She waits. Waits and watches. She wonders what it will be like when he awakens. The sun beats down upon her head, and sweat forms on her brow in little drops. They tumble down her forehead in rivulets that tickle her skin when a breeze brushes past them, and dry before they can roll down past her cheeks. She marvels at the water turning to air on her face, molecules lifted from her skin and dispersed into the infinite space all around her.

He breathes. He stirs. Her heart beats faster as she imagines what it will be like when he encircles her body with his rugged arms, carved, as out of stone. He appears very strong to her, as though he could lift her without strain and carry her wherever he wished - through a doorway, up a stairway, into a bed, through a fire. He could take her anywhere she wished to go, as well - to the water, to the top of a tree, up a mountain, across a desert.
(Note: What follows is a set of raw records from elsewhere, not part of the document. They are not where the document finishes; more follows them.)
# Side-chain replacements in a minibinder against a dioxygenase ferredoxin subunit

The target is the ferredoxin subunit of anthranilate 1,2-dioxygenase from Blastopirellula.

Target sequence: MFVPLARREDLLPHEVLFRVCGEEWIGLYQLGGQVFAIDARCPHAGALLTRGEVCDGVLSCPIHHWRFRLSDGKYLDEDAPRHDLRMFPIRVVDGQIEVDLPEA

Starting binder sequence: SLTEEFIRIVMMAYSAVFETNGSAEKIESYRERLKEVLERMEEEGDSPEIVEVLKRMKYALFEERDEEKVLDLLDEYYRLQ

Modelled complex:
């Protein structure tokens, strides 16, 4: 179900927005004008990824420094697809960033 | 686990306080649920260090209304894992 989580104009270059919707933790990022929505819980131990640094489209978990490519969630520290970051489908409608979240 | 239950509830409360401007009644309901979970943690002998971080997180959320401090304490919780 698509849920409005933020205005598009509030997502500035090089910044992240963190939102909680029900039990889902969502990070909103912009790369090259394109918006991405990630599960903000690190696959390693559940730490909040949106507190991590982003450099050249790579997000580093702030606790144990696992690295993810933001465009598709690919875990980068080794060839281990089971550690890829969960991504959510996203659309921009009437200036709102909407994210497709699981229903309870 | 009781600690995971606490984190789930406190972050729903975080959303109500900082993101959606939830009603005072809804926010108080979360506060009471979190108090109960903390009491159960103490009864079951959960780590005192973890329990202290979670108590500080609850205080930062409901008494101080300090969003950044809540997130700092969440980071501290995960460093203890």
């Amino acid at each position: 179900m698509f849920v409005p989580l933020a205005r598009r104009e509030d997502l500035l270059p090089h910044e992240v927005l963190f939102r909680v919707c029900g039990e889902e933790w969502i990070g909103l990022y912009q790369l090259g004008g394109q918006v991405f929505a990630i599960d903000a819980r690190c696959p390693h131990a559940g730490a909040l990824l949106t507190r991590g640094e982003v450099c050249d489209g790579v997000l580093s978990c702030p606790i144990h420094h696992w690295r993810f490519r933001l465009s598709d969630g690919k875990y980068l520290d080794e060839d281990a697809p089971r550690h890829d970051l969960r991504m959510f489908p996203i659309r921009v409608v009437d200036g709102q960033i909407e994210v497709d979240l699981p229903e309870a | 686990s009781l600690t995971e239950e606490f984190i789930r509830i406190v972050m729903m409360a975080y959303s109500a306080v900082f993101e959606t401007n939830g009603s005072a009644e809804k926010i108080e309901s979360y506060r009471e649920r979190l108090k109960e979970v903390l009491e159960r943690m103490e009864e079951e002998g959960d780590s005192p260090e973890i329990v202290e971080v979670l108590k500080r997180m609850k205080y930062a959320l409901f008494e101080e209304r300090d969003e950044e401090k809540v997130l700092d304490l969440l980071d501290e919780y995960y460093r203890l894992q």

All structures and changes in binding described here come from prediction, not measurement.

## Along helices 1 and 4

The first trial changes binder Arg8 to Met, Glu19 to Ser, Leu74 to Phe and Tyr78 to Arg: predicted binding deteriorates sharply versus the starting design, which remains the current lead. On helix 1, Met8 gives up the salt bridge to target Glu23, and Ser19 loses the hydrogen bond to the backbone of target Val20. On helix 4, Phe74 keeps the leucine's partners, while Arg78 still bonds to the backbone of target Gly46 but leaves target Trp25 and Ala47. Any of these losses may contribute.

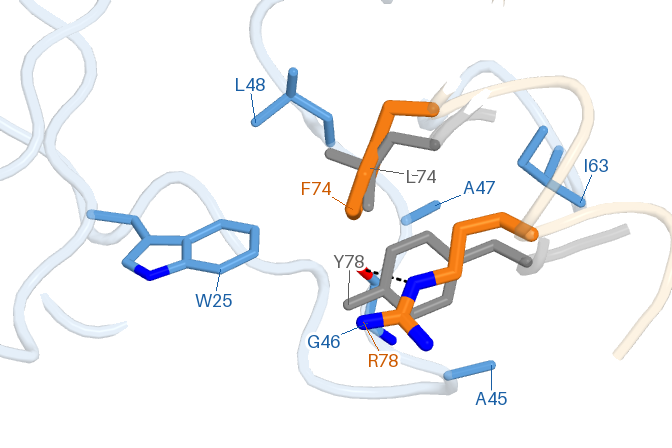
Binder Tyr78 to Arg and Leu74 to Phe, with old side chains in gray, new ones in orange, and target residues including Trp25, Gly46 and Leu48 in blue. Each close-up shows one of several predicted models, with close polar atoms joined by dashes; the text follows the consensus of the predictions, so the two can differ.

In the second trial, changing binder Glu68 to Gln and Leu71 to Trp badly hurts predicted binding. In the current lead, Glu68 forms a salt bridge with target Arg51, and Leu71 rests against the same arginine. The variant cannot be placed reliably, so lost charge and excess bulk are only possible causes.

She would be safe with him, of this she was certain.

No one had warned her about the waiting, although she was finding that practice did make it easier. Admittedly, the first year was exceedingly difficult. She was utterly unprepared for the solitude, the quietude that made even her own breathing seem loud, and unwelcome. Indeed, it had taken several years to become comfortable with the sounds of her own body, and the occasional utterances that left her lips before she was even conscious of the breath she had given them.

In the third year, they survived a massive storm. She had wrapped his body carefully in the robes and blankets slated for this purpose. Satisfied that he was well protected, she had peered up at billowing clouds - monstrous mushrooms and other, more violent forms that brutalized the skies without apology. Frightened by the force of the tempest, she shut her eyes and held on to the madly flapping front panels of their tent, praying to survive this wave of destruction. She counted the moments, visualizing his face in her mind as a kind of mantra to focus away from her fear. It was hard to imagine such a thing, but secretly she believed that when he finally opened his eyes and looked at her, she would witness the entire universe and every miraculous bit of life contained within it. She would fly out of her body and go to live in the universe of his soul, found inside his eyes. This she would do, when the time came.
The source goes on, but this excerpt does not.